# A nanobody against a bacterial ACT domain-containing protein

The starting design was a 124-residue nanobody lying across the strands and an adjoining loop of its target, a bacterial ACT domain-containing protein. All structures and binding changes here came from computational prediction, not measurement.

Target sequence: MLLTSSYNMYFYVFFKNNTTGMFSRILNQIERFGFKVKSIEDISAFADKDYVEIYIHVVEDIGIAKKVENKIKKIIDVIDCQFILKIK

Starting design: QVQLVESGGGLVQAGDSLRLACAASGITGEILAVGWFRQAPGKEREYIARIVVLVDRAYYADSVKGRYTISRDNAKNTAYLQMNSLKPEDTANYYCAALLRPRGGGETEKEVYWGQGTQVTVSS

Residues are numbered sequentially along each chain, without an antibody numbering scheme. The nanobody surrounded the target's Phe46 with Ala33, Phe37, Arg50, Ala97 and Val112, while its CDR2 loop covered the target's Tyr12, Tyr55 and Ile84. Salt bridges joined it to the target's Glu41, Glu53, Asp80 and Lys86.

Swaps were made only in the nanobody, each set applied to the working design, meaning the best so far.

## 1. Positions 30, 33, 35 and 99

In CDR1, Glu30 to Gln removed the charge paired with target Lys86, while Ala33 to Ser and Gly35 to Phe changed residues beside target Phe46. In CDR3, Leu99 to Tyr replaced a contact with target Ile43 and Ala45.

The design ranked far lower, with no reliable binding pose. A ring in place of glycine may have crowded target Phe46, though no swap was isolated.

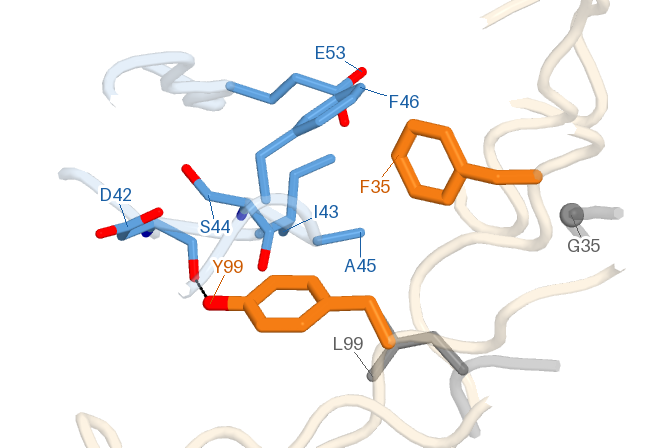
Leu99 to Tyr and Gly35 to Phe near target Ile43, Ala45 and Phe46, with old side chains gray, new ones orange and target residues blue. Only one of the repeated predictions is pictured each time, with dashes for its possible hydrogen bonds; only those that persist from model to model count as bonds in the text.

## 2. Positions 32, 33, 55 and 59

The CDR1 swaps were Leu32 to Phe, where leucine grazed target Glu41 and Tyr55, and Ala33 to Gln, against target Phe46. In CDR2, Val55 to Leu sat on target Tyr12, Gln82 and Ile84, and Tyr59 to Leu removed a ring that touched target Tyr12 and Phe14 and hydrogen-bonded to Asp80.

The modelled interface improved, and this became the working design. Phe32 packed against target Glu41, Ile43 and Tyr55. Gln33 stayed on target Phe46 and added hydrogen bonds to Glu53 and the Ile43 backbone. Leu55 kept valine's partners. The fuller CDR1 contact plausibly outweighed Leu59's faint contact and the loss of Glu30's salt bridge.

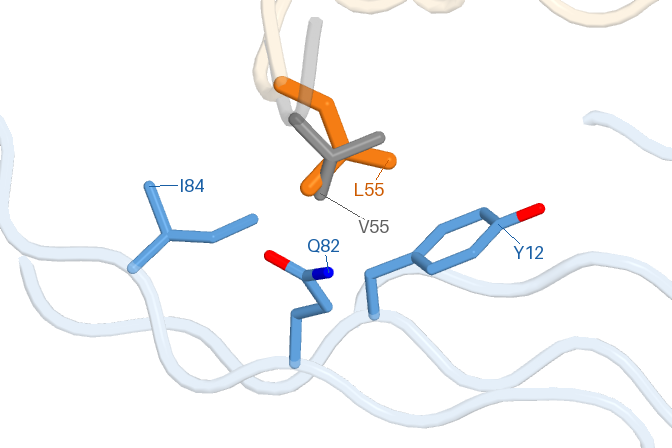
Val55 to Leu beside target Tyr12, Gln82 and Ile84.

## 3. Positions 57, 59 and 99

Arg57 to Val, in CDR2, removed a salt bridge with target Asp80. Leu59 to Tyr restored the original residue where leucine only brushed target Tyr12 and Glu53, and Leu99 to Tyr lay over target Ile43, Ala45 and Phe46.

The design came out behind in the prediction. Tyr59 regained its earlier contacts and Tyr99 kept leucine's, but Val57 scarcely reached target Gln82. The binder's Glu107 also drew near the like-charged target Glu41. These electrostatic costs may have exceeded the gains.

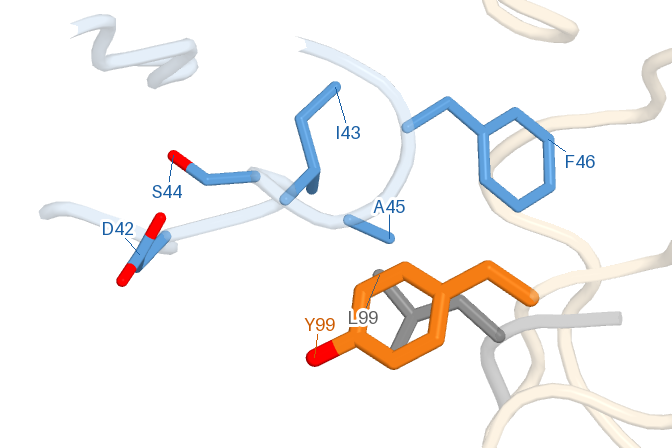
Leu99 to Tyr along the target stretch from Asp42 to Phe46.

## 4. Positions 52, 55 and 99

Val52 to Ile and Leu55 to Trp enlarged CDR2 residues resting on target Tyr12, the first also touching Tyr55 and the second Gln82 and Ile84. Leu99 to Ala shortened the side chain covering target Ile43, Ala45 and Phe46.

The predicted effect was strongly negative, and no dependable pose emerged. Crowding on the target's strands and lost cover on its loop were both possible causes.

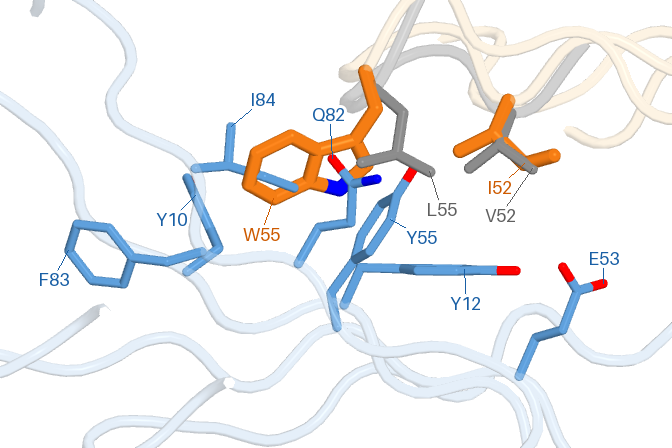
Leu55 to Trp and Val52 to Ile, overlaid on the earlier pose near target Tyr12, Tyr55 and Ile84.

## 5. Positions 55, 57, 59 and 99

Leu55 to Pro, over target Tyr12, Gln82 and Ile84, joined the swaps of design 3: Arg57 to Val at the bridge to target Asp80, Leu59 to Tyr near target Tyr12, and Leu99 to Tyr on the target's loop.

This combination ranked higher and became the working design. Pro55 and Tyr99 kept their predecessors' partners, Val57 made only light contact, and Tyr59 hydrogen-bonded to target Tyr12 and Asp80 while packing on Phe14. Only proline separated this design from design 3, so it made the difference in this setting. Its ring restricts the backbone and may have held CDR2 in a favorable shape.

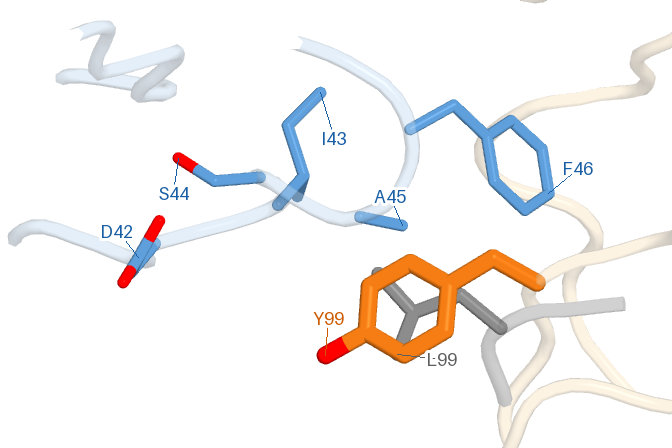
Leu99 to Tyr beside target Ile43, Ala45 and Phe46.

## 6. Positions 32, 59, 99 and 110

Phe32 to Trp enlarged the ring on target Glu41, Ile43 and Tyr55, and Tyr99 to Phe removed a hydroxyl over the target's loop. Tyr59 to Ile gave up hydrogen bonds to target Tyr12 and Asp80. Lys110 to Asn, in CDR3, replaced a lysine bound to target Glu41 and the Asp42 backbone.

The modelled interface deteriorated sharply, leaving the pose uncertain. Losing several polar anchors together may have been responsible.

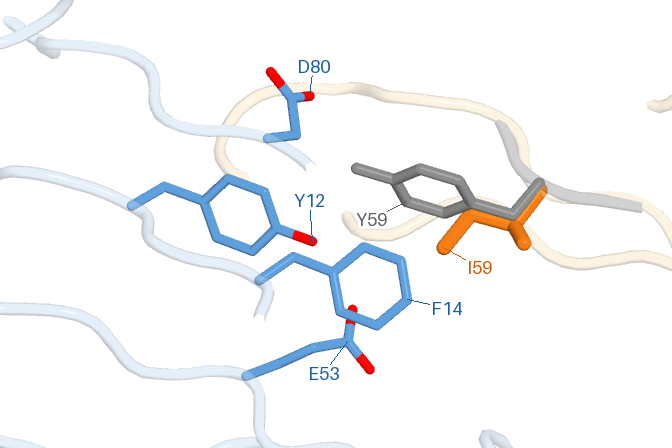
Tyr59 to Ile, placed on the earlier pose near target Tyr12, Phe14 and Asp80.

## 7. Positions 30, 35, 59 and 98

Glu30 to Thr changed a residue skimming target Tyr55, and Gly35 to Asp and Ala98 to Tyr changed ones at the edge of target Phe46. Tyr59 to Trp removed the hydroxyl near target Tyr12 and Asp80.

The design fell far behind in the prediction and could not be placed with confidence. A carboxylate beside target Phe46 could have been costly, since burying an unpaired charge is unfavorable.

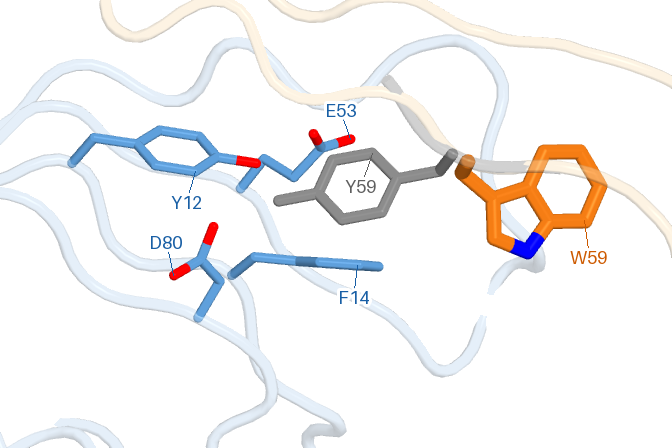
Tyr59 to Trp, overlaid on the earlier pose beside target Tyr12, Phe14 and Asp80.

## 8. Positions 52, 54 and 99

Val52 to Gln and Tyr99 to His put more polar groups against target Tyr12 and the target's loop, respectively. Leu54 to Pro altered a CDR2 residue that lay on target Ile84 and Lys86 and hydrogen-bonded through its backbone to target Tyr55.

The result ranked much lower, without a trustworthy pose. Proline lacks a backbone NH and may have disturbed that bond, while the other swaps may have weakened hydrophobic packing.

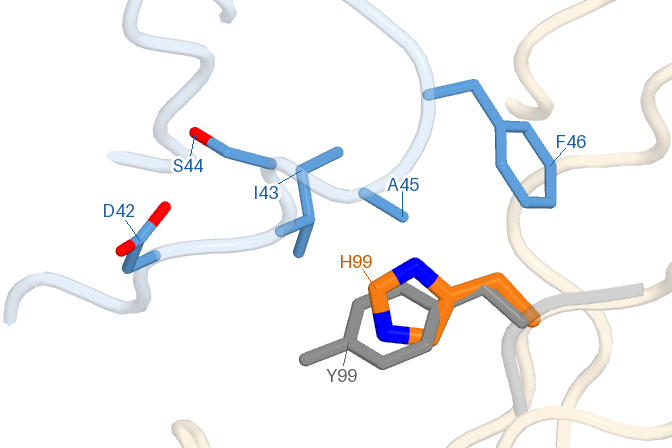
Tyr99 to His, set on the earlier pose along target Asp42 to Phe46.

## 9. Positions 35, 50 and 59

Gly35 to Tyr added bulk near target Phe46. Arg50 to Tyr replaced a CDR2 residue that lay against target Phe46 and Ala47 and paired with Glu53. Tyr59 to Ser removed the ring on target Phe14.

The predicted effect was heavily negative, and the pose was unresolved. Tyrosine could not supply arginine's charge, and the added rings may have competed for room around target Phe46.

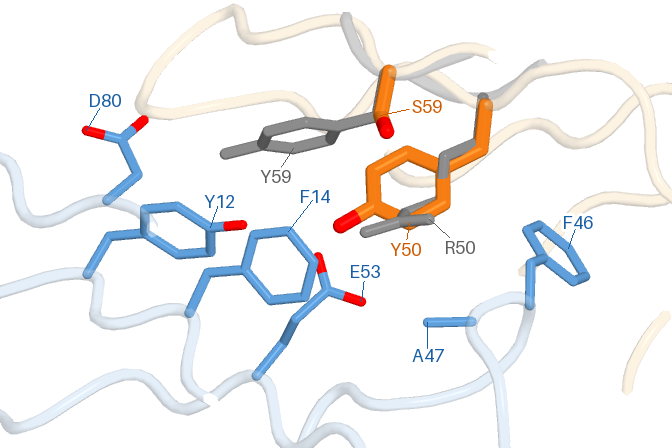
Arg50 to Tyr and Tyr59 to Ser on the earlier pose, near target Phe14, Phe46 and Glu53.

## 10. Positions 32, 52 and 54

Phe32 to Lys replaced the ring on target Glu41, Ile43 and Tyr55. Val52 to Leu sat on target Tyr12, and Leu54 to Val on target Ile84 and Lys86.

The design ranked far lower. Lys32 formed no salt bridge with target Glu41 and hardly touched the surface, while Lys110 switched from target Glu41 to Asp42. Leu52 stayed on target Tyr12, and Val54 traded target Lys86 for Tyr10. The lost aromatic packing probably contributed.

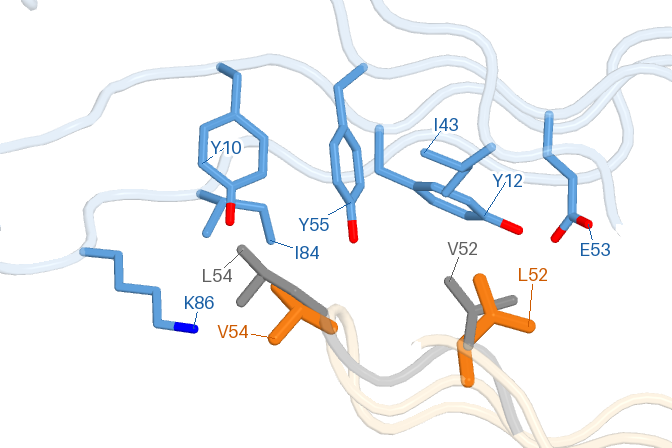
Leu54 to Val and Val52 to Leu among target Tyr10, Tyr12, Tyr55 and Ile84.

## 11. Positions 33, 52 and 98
§
**Problem to work on:** Copy the lines above between the one holding "Leu99 to Tyr along" and the one holding "## 8. Positions 52, 54 and 99", inclusive. Drop the pictures.

**Solution for this task:**
Leu99 to Tyr along the target stretch from Asp42 to Phe46.

## 4. Positions 52, 55 and 99

Val52 to Ile and Leu55 to Trp enlarged CDR2 residues resting on target Tyr12, the first also touching Tyr55 and the second Gln82 and Ile84. Leu99 to Ala shortened the side chain covering target Ile43, Ala45 and Phe46.

The predicted effect was strongly negative, and no dependable pose emerged. Crowding on the target's strands and lost cover on its loop were both possible causes.

Leu55 to Trp and Val52 to Ile, overlaid on the earlier pose near target Tyr12, Tyr55 and Ile84.

## 5. Positions 55, 57, 59 and 99

Leu55 to Pro, over target Tyr12, Gln82 and Ile84, joined the swaps of design 3: Arg57 to Val at the bridge to target Asp80, Leu59 to Tyr near target Tyr12, and Leu99 to Tyr on the target's loop.

This combination ranked higher and became the working design. Pro55 and Tyr99 kept their predecessors' partners, Val57 made only light contact, and Tyr59 hydrogen-bonded to target Tyr12 and Asp80 while packing on Phe14. Only proline separated this design from design 3, so it made the difference in this setting. Its ring restricts the backbone and may have held CDR2 in a favorable shape.

Leu99 to Tyr beside target Ile43, Ala45 and Phe46.

## 6. Positions 32, 59, 99 and 110

Phe32 to Trp enlarged the ring on target Glu41, Ile43 and Tyr55, and Tyr99 to Phe removed a hydroxyl over the target's loop. Tyr59 to Ile gave up hydrogen bonds to target Tyr12 and Asp80. Lys110 to Asn, in CDR3, replaced a lysine bound to target Glu41 and the Asp42 backbone.

The modelled interface deteriorated sharply, leaving the pose uncertain. Losing several polar anchors together may have been responsible.

Tyr59 to Ile, placed on the earlier pose near target Tyr12, Phe14 and Asp80.

## 7. Positions 30, 35, 59 and 98

Glu30 to Thr changed a residue skimming target Tyr55, and Gly35 to Asp and Ala98 to Tyr changed ones at the edge of target Phe46. Tyr59 to Trp removed the hydroxyl near target Tyr12 and Asp80.

The design fell far behind in the prediction and could not be placed with confidence. A carboxylate beside target Phe46 could have been costly, since burying an unpaired charge is unfavorable.

Tyr59 to Trp, overlaid on the earlier pose beside target Tyr12, Phe14 and Asp80.

## 8. Positions 52, 54 and 99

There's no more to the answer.